The author is a Reuters Breakingviews columnist. The opinions expressed are his own.

Carl Icahn may have a secret admirer. The uppity billionaire fired his latest salvo in the battle over Dell late last week, proposing a half-baked leveraged recapitalization. The plan could be a ploy to get Silver Lake Partners and founder Michael Dell to sweeten their $24.4 billion bid. It’s hard not to wonder, though, if the buyout firm isn’t quietly rooting for Icahn.

Not long after Silver Lake launched its offer in February, the bad news started flowing. Dell slashed by nearly half its annual forecast for adjusted operating income.

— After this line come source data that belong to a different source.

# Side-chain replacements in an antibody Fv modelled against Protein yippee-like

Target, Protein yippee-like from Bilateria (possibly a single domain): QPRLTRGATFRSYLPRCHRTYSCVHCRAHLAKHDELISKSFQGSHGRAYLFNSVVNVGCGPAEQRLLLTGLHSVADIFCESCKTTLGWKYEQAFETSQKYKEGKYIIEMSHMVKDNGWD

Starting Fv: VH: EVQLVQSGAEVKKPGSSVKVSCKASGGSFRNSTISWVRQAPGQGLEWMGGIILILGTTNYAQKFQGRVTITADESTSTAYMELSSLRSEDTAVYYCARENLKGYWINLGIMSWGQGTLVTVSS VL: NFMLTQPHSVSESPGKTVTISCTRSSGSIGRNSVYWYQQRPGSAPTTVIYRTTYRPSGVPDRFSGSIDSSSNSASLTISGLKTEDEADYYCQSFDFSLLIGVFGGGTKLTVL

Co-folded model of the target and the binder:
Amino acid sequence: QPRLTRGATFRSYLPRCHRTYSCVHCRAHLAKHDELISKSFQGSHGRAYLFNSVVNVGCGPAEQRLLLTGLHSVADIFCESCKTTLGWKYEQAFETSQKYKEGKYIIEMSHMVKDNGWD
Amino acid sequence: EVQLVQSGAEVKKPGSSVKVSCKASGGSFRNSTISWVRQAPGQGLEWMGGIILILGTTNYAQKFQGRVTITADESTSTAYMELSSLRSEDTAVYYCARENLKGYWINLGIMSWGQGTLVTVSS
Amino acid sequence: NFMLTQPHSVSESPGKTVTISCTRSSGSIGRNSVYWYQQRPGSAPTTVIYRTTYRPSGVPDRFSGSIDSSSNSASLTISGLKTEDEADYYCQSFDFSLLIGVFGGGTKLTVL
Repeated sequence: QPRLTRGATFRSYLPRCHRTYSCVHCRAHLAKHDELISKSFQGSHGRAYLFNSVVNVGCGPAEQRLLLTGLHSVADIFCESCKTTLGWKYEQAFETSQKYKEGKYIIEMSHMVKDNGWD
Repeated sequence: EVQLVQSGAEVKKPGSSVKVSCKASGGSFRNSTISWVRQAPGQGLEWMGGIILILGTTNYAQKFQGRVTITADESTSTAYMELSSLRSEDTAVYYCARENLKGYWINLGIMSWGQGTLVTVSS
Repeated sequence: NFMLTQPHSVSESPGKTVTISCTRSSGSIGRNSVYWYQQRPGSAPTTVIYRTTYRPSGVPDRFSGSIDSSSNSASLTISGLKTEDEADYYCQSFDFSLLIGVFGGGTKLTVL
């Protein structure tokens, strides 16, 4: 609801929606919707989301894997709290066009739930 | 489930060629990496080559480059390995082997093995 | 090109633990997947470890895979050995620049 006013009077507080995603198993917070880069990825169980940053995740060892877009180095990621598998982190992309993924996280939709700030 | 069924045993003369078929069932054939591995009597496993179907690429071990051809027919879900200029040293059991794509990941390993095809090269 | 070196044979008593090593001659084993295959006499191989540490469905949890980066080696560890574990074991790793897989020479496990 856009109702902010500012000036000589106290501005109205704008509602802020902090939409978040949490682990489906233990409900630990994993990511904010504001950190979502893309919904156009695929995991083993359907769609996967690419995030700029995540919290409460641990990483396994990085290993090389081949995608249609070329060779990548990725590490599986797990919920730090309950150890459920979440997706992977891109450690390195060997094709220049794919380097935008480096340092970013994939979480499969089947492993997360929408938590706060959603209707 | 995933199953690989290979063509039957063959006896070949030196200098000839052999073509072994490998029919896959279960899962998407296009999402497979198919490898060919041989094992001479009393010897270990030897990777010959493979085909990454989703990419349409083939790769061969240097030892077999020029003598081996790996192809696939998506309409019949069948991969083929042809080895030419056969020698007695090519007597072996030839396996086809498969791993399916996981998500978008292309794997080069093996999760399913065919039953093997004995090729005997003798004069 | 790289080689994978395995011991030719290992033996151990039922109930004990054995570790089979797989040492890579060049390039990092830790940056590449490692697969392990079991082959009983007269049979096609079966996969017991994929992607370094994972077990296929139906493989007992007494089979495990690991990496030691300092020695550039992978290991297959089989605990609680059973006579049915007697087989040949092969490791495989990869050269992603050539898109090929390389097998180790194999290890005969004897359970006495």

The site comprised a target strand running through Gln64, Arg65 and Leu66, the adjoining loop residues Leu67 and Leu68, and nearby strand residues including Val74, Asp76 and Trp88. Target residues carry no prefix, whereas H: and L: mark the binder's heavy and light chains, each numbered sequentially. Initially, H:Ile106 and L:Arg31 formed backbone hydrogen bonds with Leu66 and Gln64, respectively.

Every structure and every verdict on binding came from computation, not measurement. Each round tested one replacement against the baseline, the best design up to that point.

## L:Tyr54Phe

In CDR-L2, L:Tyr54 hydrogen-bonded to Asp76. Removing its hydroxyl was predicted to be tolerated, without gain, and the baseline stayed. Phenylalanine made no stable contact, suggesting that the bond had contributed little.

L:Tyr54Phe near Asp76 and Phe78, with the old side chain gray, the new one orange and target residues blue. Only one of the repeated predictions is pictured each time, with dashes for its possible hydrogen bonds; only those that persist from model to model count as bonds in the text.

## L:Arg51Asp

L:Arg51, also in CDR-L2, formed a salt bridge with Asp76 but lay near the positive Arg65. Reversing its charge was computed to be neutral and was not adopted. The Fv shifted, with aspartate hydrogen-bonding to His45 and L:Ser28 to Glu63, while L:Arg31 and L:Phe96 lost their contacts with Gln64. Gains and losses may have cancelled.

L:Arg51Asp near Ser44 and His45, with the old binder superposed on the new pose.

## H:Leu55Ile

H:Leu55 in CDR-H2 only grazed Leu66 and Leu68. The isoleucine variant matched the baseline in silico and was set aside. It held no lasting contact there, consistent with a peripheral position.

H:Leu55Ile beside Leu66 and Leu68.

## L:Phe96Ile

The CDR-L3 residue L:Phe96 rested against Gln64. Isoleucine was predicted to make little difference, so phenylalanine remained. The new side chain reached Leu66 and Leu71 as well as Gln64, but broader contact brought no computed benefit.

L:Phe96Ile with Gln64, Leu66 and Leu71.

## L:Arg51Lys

Then research firm IDC reported the worst quarterly decline in worldwide PC shipments since it started tracking them on that basis almost two decades ago.

It was enough to spook one suitor. Blackstone Group, which had Dell’s former head of strategy advising it and had already sounded out other potential chief executives, opted not to proceed with a bid, citing the industry data and the company’s “eroding financial profile.”

Even if Silver Lake was similarly rattled, backing out would be tough. By association, Michael Dell’s position at the company would be jeopardized, and the terms of their agreed deal contain an unusually constraining material adverse change provision. It excludes anything that affects the industry, the economy or even the company’s ability in most cases to meet its own forecasts. What’s more, Silver Lake would have to pay a $750 million breakup fee, more than half the amount of capital it’s planning to use in the deal.

The firm specializes in technology buyouts so could be more confident than Blackstone of the turnaround possibilities. But the coming weeks could be telling. Bidders trying to win hard-fought takeover battles don’t necessarily raise their offers, but they often try to win over shareholders with public statements, letters and even newspaper ads.

Of course, Icahn’s newest proposal, with Southeastern Asset Management, is flaky. It isn’t fully financed and involves risky stub equity. Silver Lake may not feel the need to dignify it with a full-throated response. Then again, if shareholders vote against a sale to Silver Lake and Dell does a different deal in the next 12 months, the company would have to pay Silver Lake at least $180 million and as much as $450 million. That’s a lot of reasons to scrutinize Silver Lake’s body language.